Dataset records
╭──

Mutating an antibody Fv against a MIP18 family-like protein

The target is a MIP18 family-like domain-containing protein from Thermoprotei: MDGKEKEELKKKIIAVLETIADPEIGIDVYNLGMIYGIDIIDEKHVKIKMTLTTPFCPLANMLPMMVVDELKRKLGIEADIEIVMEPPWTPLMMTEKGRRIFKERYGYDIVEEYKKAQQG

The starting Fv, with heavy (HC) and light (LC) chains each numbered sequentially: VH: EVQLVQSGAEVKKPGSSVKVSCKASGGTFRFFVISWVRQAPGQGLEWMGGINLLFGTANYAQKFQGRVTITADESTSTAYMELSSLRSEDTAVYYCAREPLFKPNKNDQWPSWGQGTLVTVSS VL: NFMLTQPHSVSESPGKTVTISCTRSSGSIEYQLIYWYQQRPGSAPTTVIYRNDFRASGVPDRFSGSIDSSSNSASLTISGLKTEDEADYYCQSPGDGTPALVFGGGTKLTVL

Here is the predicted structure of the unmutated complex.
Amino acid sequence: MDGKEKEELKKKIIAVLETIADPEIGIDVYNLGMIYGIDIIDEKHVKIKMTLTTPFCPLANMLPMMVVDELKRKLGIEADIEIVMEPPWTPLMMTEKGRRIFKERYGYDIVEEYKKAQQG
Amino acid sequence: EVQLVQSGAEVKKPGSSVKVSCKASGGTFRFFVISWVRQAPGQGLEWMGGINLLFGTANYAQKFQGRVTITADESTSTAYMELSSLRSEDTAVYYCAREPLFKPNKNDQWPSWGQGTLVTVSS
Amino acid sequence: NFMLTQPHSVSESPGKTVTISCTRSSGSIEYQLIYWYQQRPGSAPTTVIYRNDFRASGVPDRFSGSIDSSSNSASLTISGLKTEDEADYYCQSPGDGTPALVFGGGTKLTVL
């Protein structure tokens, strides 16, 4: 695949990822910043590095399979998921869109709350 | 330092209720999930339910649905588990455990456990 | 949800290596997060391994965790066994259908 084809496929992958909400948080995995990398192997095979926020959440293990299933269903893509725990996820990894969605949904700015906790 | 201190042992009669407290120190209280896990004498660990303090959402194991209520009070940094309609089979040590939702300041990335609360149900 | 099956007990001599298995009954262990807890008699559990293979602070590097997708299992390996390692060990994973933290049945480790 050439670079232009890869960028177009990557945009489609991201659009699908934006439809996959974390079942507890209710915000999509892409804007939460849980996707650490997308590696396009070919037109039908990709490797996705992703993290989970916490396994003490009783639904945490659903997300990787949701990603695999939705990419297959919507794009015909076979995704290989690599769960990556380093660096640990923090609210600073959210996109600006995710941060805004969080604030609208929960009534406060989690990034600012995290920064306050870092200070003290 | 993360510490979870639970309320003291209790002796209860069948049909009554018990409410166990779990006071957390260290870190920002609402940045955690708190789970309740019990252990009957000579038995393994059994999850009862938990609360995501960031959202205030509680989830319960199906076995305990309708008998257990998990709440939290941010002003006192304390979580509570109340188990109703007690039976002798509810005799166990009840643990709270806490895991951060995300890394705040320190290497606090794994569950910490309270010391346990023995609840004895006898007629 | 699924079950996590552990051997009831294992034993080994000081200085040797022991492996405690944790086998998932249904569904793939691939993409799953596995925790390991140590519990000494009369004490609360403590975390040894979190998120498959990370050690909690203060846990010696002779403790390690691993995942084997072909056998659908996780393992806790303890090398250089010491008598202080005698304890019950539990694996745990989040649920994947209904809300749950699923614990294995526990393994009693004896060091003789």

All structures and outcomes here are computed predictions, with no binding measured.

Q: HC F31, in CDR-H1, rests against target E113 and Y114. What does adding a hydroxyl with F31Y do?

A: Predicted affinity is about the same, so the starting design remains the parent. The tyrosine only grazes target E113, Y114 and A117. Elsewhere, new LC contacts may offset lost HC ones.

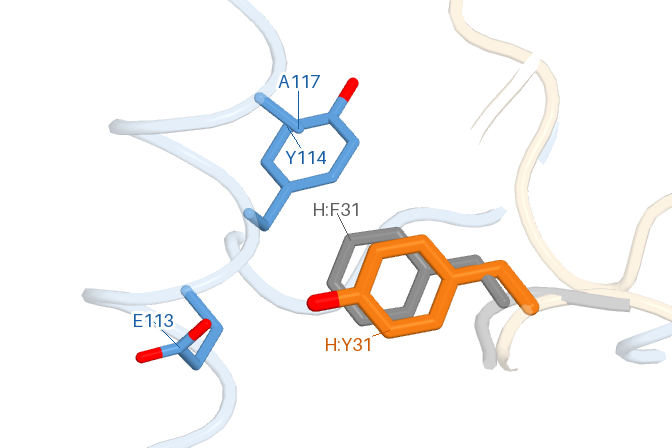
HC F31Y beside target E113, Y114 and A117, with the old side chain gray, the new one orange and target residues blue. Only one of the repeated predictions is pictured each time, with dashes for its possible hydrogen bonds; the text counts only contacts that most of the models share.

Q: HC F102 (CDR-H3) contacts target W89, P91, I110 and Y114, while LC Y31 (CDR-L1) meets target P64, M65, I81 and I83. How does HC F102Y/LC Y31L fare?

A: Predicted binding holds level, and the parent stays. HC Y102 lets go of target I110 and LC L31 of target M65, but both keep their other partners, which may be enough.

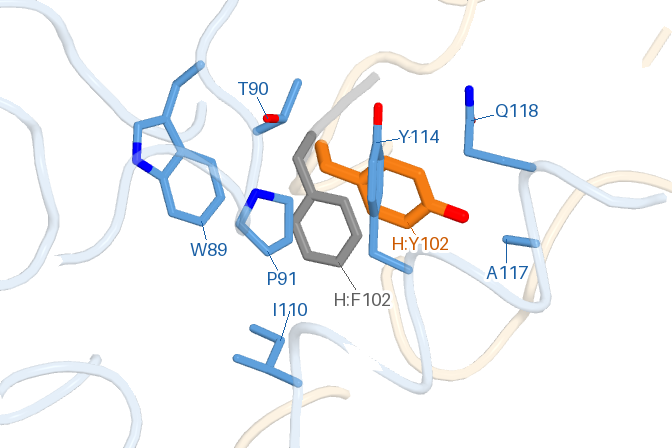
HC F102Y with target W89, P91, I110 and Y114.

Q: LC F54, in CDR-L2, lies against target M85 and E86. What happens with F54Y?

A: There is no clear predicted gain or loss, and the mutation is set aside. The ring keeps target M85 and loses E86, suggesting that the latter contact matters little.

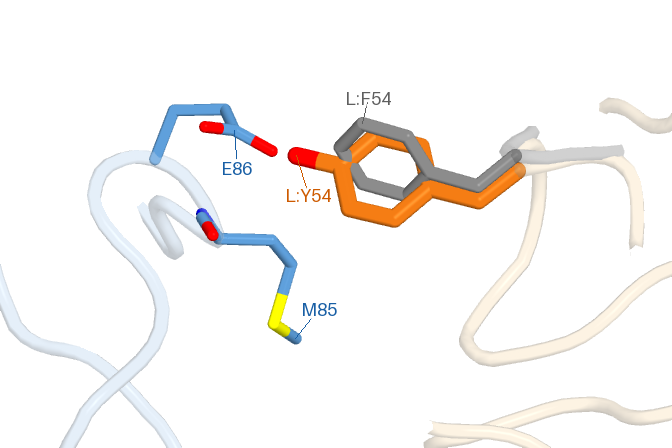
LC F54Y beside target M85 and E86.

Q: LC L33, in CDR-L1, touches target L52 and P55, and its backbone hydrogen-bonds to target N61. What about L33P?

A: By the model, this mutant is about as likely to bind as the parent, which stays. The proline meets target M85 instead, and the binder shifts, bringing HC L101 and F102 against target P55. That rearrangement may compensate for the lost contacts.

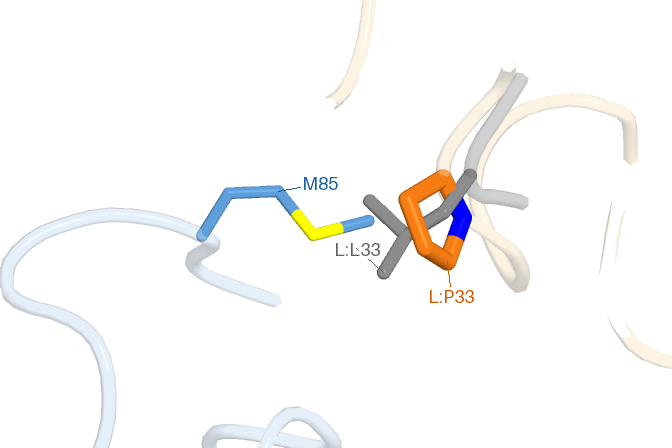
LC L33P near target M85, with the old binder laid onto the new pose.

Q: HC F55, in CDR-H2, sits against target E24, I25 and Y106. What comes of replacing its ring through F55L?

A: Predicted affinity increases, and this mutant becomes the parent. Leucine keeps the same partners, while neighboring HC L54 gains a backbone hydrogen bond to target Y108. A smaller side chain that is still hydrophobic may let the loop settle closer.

╰──

Exercise details: Before handing back the copy, remove the pictures; otherwise print the data exactly.

Response area:
Mutating an antibody Fv against a MIP18 family-like protein

The target is a MIP18 family-like domain-containing protein from Thermoprotei: MDGKEKEELKKKIIAVLETIADPEIGIDVYNLGMIYGIDIIDEKHVKIKMTLTTPFCPLANMLPMMVVDELKRKLGIEADIEIVMEPPWTPLMMTEKGRRIFKERYGYDIVEEYKKAQQG

The starting Fv, with heavy (HC) and light (LC) chains each numbered sequentially: VH: EVQLVQSGAEVKKPGSSVKVSCKASGGTFRFFVISWVRQAPGQGLEWMGGINLLFGTANYAQKFQGRVTITADESTSTAYMELSSLRSEDTAVYYCAREPLFKPNKNDQWPSWGQGTLVTVSS VL: NFMLTQPHSVSESPGKTVTISCTRSSGSIEYQLIYWYQQRPGSAPTTVIYRNDFRASGVPDRFSGSIDSSSNSASLTISGLKTEDEADYYCQSPGDGTPALVFGGGTKLTVL

Here is the predicted structure of the unmutated complex.
Amino acid sequence: MDGKEKEELKKKIIAVLETIADPEIGIDVYNLGMIYGIDIIDEKHVKIKMTLTTPFCPLANMLPMMVVDELKRKLGIEADIEIVMEPPWTPLMMTEKGRRIFKERYGYDIVEEYKKAQQG
Amino acid sequence: EVQLVQSGAEVKKPGSSVKVSCKASGGTFRFFVISWVRQAPGQGLEWMGGINLLFGTANYAQKFQGRVTITADESTSTAYMELSSLRSEDTAVYYCAREPLFKPNKNDQWPSWGQGTLVTVSS
Amino acid sequence: NFMLTQPHSVSESPGKTVTISCTRSSGSIEYQLIYWYQQRPGSAPTTVIYRNDFRASGVPDRFSGSIDSSSNSASLTISGLKTEDEADYYCQSPGDGTPALVFGGGTKLTVL
């Protein structure tokens, strides 16, 4: 695949990822910043590095399979998921869109709350 | 330092209720999930339910649905588990455990456990 | 949800290596997060391994965790066994259908 084809496929992958909400948080995995990398192997095979926020959440293990299933269903893509725990996820990894969605949904700015906790 | 201190042992009669407290120190209280896990004498660990303090959402194991209520009070940094309609089979040590939702300041990335609360149900 | 099956007990001599298995009954262990807890008699559990293979602070590097997708299992390996390692060990994973933290049945480790 050439670079232009890869960028177009990557945009489609991201659009699908934006439809996959974390079942507890209710915000999509892409804007939460849980996707650490997308590696396009070919037109039908990709490797996705992703993290989970916490396994003490009783639904945490659903997300990787949701990603695999939705990419297959919507794009015909076979995704290989690599769960990556380093660096640990923090609210600073959210996109600006995710941060805004969080604030609208929960009534406060989690990034600012995290920064306050870092200070003290 | 993360510490979870639970309320003291209790002796209860069948049909009554018990409410166990779990006071957390260290870190920002609402940045955690708190789970309740019990252990009957000579038995393994059994999850009862938990609360995501960031959202205030509680989830319960199906076995305990309708008998257990998990709440939290941010002003006192304390979580509570109340188990109703007690039976002798509810005799166990009840643990709270806490895991951060995300890394705040320190290497606090794994569950910490309270010391346990023995609840004895006898007629 | 699924079950996590552990051997009831294992034993080994000081200085040797022991492996405690944790086998998932249904569904793939691939993409799953596995925790390991140590519990000494009369004490609360403590975390040894979190998120498959990370050690909690203060846990010696002779403790390690691993995942084997072909056998659908996780393992806790303890090398250089010491008598202080005698304890019950539990694996745990989040649920994947209904809300749950699923614990294995526990393994009693004896060091003789």

All structures and outcomes here are computed predictions, with no binding measured.

Q: HC F31, in CDR-H1, rests against target E113 and Y114. What does adding a hydroxyl with F31Y do?

A: Predicted affinity is about the same, so the starting design remains the parent. The tyrosine only grazes target E113, Y114 and A117. Elsewhere, new LC contacts may offset lost HC ones.

HC F31Y beside target E113, Y114 and A117, with the old side chain gray, the new one orange and target residues blue. Only one of the repeated predictions is pictured each time, with dashes for its possible hydrogen bonds; the text counts only contacts that most of the models share.

Q: HC F102 (CDR-H3) contacts target W89, P91, I110 and Y114, while LC Y31 (CDR-L1) meets target P64, M65, I81 and I83. How does HC F102Y/LC Y31L fare?

A: Predicted binding holds level, and the parent stays. HC Y102 lets go of target I110 and LC L31 of target M65, but both keep their other partners, which may be enough.

HC F102Y with target W89, P91, I110 and Y114.

Q: LC F54, in CDR-L2, lies against target M85 and E86. What happens with F54Y?

A: There is no clear predicted gain or loss, and the mutation is set aside. The ring keeps target M85 and loses E86, suggesting that the latter contact matters little.

LC F54Y beside target M85 and E86.

Q: LC L33, in CDR-L1, touches target L52 and P55, and its backbone hydrogen-bonds to target N61. What about L33P?

A: By the model, this mutant is about as likely to bind as the parent, which stays. The proline meets target M85 instead, and the binder shifts, bringing HC L101 and F102 against target P55. That rearrangement may compensate for the lost contacts.

LC L33P near target M85, with the old binder laid onto the new pose.

Q: HC F55, in CDR-H2, sits against target E24, I25 and Y106. What comes of replacing its ring through F55L?

A: Predicted affinity increases, and this mutant becomes the parent. Leucine keeps the same partners, while neighboring HC L54 gains a backbone hydrogen bond to target Y108. A smaller side chain that is still hydrophobic may let the loop settle closer.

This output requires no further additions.